Posts Tagged ‘Chuck Smith’

“Is Lighthouse Trails Haters?”

LTRP Note: Recently, we sent out a Special Note to our readers asking you to pray for us as we have been undergoing extra pressures from forces that wanted to see Lighthouse Trails come to an end. While we can’t say that all pressure has been relieved, we can say that God has answered your prayers in a number of ways, mostly in that He lifted us up, encouraged us, and strengthened us. In addition, we were reminded, once again, that we (and all believers) are in a battle, and though we at times grow weary, we are assured through His Word that He will not leave us or forsake us, and He said in 2 Corinthians 12:9, “My grace is sufficient for thee: for my strength is made perfect in weakness. Most gladly therefore will I rather glory in my infirmities, that the power of Christ may rest upon me.” How grateful we are for those wonderful words of promise and hope.

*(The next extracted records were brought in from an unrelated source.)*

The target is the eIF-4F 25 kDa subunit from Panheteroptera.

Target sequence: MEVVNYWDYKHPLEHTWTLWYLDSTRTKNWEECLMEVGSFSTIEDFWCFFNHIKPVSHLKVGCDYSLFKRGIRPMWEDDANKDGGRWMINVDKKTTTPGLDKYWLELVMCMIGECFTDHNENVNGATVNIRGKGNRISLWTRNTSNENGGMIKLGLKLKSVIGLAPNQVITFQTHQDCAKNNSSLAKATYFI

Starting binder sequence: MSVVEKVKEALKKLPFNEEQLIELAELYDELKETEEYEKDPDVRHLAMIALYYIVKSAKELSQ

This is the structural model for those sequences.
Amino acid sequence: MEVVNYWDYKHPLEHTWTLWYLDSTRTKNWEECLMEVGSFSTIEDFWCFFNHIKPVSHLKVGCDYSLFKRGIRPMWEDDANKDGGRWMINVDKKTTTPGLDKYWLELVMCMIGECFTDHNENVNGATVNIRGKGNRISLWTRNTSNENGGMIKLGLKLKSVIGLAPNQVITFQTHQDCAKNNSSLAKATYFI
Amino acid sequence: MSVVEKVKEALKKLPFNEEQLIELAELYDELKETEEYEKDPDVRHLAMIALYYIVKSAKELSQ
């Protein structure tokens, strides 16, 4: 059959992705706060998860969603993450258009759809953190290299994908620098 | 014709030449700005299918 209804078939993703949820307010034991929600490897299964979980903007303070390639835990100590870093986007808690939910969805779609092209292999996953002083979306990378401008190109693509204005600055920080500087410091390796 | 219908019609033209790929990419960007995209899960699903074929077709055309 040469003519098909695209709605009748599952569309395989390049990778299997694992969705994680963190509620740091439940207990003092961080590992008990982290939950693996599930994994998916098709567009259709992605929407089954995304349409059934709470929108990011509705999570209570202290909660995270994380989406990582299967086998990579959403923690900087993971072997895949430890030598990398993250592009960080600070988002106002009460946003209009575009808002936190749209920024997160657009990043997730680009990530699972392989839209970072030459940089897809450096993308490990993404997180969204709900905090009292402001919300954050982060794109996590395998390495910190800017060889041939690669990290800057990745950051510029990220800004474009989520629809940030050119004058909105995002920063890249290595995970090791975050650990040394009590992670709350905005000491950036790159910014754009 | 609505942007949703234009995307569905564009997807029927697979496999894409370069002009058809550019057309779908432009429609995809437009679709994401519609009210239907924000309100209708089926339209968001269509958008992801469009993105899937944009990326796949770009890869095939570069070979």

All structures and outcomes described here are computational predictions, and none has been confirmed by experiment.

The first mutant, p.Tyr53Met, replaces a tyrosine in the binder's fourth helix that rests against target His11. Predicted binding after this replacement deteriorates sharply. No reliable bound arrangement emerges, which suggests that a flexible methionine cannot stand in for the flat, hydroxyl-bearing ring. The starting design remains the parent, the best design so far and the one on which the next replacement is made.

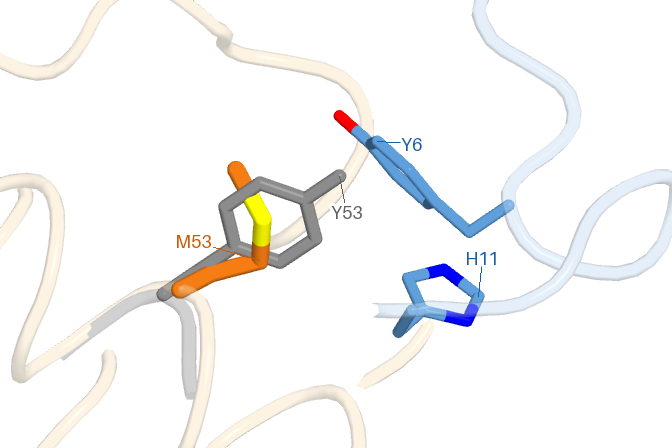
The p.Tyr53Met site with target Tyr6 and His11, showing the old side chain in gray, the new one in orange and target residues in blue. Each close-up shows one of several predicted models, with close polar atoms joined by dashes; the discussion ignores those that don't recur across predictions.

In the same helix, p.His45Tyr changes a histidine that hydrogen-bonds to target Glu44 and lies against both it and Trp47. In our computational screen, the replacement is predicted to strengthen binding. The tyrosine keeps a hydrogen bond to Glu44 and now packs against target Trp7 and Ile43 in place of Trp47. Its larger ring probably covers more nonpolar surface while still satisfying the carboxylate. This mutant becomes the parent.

We know there are those who believe Lighthouse Trails editors and authors are haters. Lately, we have been again made aware of this and were reminded of something that took place eight years ago. In May of 2009, we wrote an article titled “Calvary Chapel Termination Has Profound Implications.” The article was a special report detailing Calvary Chapel (CCOF) firing Chuck Smith’s brother, Paul Smith. Our article began with:

Lighthouse Trails regrets to report that on May 5th, Paul Smith, brother of Chuck Smith (the founder of the Calvary Chapel movement), was fired from his position in the Calvary Chapel (CCOF) organization during an unscheduled meeting that day. The motion to fire Paul Smith was made by board member Roger Wing and seconded by Chuck Smith’s son-in-law, Brian Broderson. Other board members affirmed the motion, and Paul Smith was dismissed.

Within hours of Paul Smith being fired, we talked to him, asking for permission to write the story. Paul had been working hard to keep the emerging church out of Calvary Chapel, but he was coming up against brick walls. Shortly after his dismissal, a youth event put on by Calvary Chapel Costa Mesa called Movement 2009 was scheduled to take place. Thousands of young people were expected to attend. The reason Paul was trying to intervene in the event was because Mike Erre, an influential emergent author, was the scheduled speaker. Lighthouse Trails had exposed Erre’s emergent leanings in a review of his book, Death by Church. However, Paul Smith was fired a few weeks before the event took place, which then prevented him from having any say in the matter.

Movement 2009 took place, and Mike Erre spoke to several thousand youth. During the event, one of the organizers of the event stood in front of the crowd and said that “the haters tried to stop us, but they didn’t.” We knew they were speaking about Lighthouse Trails (and probably Paul Smith). In response to this idea that Lighthouse Trails is “haters,” author and researcher Ray Yungen wrote a letter to our readers. In view of increased pressure on us lately, we wanted to repost Ray’s letter, answering the question, “Is Lighthouse Trails haters?”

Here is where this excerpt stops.